Have you eaten pie, turkey, meat pie or paw stew in the last few days? Even though family holiday meals have become lighter over the years, they are still very far from being vegetarian, which highlights the bitter failure of the imitation meat industry.
Posted at 7:40 p.m.
Rarely have we seen a new category of food create such enthusiasm before practically falling into oblivion.
You just have to look for a container of vegetable mince in your supermarket to realize this. They are not easily found. The last ones I could find were not placed with the tofu or with the ground beef. They were waiting to find a buyer in a freezer between the chicken nuggets and fries. And seemed to have been there for moons…
This is quite a contrast to the frenzy surrounding the arrival of vegetarian burgers in fast food chains a few years ago.

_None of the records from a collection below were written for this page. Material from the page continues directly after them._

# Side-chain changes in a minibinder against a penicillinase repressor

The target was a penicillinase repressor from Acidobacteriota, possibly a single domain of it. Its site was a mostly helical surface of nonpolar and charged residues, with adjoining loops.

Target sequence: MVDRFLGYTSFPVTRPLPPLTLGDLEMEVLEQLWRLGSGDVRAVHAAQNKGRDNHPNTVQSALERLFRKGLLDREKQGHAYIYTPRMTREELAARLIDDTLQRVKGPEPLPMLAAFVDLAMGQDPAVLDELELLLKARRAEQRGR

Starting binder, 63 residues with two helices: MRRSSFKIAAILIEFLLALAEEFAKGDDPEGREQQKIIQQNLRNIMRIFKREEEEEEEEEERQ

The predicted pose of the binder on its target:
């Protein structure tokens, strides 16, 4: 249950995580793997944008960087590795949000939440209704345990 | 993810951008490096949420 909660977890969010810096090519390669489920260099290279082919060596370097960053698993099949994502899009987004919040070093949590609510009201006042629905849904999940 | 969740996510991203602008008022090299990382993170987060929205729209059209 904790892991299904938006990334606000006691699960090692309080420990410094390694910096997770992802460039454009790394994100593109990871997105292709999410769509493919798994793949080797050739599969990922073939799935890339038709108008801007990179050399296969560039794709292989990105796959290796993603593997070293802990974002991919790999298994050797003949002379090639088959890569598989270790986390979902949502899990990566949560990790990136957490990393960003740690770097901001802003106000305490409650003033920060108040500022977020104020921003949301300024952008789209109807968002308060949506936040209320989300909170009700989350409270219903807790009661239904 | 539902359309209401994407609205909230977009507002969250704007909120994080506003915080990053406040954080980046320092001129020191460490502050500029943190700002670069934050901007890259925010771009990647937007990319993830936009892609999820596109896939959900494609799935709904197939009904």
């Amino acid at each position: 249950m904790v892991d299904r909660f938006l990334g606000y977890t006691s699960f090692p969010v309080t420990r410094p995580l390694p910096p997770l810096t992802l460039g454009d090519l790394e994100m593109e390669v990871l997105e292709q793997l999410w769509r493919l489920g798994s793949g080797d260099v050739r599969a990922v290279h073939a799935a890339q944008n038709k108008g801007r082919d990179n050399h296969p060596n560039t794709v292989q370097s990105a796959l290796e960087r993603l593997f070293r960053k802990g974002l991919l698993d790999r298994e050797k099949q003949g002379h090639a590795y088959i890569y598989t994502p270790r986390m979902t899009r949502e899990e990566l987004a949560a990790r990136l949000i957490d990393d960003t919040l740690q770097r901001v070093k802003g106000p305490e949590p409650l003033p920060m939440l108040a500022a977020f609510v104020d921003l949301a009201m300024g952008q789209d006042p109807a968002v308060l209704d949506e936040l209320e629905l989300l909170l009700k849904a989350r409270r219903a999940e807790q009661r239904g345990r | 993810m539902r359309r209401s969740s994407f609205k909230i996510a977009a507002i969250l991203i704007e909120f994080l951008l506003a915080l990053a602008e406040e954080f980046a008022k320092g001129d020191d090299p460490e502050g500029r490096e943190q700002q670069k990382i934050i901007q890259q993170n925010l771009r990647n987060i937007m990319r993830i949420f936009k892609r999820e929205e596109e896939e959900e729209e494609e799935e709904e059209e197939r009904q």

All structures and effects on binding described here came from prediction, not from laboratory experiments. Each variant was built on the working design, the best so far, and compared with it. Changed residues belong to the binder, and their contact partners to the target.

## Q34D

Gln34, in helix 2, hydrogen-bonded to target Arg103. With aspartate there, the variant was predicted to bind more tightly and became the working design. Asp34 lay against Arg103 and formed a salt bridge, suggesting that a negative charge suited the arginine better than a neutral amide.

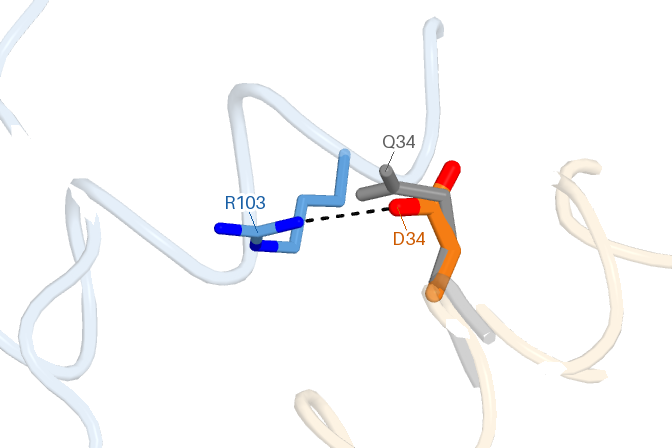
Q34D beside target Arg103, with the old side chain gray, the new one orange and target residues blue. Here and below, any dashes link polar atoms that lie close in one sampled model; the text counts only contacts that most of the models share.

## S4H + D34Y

Remember when A&W launched a burger made with the Beyond Meat patty: everything sold out shouting “root beer”. This promising young Californian shoot was to revolutionize the contents of our plate. However, it has never made a single dollar of profit. Last year, its sales reached US$343 million, but its net loss was almost the same: US$338 million. No wonder the value of its stock has fallen by 95% over the past 5 years.
Its main competitor, Impossible Foods, is hardly more profitable. Since its founding in 2011, the company has always been in the red.

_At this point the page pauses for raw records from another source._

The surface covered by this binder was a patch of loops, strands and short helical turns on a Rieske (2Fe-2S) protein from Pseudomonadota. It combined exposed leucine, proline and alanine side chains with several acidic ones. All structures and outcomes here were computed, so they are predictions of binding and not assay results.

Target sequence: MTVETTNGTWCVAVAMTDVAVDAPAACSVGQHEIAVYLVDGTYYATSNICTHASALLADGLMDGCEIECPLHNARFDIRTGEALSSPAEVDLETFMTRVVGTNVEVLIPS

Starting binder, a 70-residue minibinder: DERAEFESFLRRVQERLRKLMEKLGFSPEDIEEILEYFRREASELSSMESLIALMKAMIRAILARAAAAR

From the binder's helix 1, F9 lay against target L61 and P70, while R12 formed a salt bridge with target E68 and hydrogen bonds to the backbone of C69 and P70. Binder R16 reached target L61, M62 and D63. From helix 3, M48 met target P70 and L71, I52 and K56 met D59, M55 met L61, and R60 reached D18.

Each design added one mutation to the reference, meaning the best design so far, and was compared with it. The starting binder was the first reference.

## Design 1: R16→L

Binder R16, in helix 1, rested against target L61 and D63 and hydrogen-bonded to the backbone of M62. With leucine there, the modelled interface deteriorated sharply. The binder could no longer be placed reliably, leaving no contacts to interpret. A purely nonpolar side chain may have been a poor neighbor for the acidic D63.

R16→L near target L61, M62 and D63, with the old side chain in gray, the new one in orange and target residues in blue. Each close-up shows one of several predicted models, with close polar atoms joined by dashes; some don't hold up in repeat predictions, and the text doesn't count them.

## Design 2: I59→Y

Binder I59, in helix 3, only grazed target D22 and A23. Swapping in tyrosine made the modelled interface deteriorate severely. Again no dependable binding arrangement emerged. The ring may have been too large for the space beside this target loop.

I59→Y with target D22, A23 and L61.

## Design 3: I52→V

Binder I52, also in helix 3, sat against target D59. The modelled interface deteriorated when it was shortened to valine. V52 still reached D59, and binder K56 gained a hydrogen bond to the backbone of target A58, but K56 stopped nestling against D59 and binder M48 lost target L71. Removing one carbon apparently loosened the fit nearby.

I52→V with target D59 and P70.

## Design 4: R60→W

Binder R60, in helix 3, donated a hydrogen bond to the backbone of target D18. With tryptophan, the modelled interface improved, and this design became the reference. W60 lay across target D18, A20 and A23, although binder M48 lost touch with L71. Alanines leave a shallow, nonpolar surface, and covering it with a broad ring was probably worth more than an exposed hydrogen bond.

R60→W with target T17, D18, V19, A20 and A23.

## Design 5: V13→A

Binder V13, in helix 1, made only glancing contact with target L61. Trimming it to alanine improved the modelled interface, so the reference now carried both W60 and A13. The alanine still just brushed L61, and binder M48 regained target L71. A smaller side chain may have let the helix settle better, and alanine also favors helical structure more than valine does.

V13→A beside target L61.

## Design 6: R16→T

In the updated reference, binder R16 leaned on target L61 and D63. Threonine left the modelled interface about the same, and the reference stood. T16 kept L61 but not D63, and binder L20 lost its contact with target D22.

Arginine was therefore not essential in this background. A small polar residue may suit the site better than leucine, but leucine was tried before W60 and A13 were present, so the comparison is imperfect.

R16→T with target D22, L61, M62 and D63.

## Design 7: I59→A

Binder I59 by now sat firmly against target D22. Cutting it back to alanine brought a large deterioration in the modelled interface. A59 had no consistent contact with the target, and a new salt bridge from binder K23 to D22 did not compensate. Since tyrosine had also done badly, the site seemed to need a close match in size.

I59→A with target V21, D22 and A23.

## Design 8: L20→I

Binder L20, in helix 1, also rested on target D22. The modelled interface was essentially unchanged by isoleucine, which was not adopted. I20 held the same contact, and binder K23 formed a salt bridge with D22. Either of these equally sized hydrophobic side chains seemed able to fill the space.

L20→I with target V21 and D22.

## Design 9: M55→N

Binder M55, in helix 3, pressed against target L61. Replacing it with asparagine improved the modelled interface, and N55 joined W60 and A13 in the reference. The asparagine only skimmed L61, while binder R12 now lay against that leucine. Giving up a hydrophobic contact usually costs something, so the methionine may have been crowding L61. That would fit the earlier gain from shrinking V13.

Seeing the vegetarian threat looming, the meat industry reacted. The Ontario hot dog and cold meats giant, Maple Leaf, went so far as to pay 140 million to buy the American imitation meat brand Lightlife. Last year, sales of this vegetarian subsidiary plummeted by 16% and the net loss amounted to 220 million.

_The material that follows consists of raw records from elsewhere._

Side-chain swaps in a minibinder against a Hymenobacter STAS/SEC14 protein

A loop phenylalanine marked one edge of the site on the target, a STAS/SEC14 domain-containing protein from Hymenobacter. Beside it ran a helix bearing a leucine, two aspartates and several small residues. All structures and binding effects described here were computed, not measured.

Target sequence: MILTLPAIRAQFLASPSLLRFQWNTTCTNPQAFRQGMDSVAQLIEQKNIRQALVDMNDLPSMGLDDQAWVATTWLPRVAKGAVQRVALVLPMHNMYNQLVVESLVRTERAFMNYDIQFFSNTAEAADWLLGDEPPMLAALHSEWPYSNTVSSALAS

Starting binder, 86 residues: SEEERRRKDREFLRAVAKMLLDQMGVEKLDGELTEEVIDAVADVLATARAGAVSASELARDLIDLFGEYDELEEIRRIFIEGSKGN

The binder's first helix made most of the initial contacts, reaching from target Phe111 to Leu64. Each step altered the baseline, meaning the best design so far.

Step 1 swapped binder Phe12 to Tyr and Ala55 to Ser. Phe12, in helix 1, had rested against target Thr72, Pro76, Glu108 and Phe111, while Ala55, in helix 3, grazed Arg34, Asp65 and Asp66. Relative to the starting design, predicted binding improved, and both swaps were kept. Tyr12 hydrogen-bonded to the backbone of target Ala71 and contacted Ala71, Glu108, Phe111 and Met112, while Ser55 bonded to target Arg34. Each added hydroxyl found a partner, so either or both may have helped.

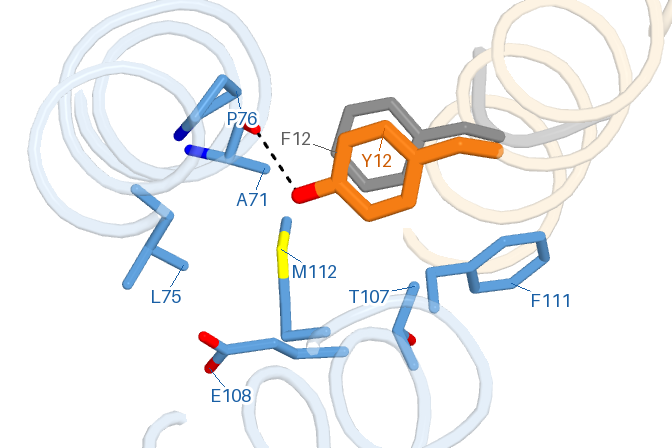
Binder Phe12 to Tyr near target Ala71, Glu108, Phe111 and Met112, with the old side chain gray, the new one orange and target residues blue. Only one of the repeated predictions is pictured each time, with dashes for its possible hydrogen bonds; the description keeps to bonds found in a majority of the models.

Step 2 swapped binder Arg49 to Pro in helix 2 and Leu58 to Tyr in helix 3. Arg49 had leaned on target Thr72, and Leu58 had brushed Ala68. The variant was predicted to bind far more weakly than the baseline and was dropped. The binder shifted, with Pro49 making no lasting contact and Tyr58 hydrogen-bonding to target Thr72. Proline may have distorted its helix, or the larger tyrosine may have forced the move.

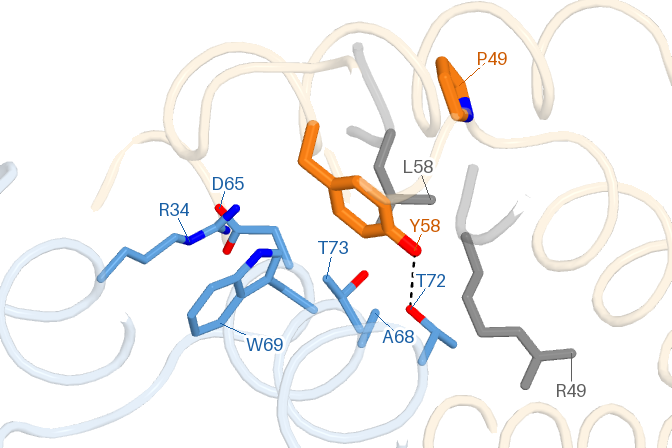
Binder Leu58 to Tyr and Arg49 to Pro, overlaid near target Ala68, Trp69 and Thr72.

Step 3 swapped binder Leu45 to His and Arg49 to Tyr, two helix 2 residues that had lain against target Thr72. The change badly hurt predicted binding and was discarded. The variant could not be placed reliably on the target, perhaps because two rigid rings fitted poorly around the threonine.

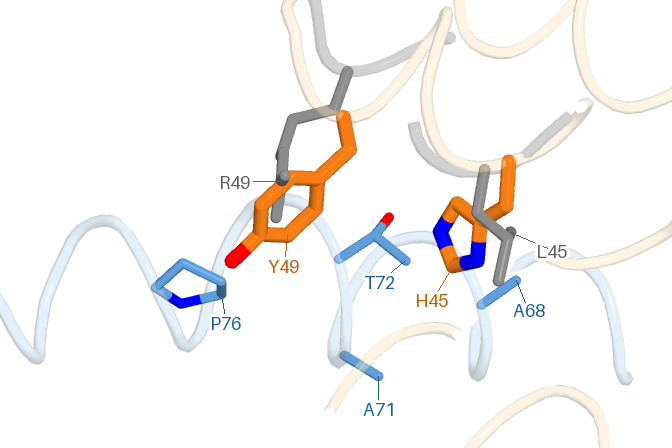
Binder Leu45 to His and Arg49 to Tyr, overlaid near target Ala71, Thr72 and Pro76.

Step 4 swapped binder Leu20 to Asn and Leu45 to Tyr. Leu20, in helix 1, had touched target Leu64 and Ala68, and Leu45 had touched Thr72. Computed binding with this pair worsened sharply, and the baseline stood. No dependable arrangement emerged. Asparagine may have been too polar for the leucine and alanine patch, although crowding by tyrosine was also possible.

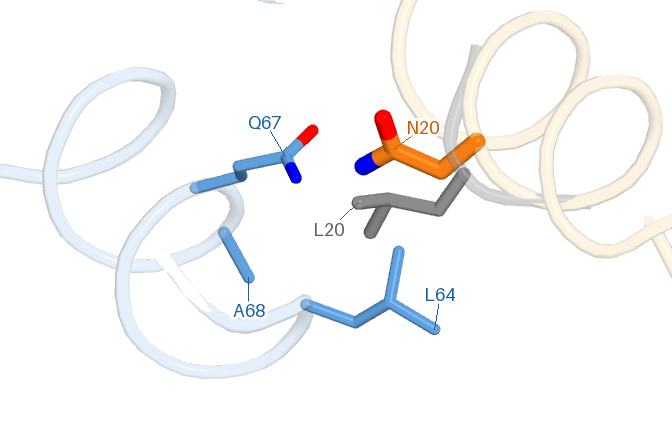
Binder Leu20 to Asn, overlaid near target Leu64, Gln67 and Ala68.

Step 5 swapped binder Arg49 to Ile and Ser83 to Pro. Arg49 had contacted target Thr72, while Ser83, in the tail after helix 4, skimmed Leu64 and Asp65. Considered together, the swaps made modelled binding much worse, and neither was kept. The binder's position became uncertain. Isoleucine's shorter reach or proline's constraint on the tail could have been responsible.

Although we have invented pepperoni and bacon without pork, chicken croquettes and cutlets without poultry, the success of the industry remains mixed despite all the media hype surrounding it. Sales volume of plant-based proteins fell 19% in the United States last year, according to the Good Food Institute (GFI). In Quebec, Nielsen observed a drop of 8% this year.
“It’s still quite expensive, quite fatty and quite salty. Consumers may therefore have the impression that in terms of health and financial terms, there is not much gain,” analyzes Laurence Godin, professor at the Faculty of Agricultural and Agricultural Sciences. food supply at Laval University. The list of ingredients, long and difficult to understand, is not attractive and one may wonder whether the target audience has been adequately identified.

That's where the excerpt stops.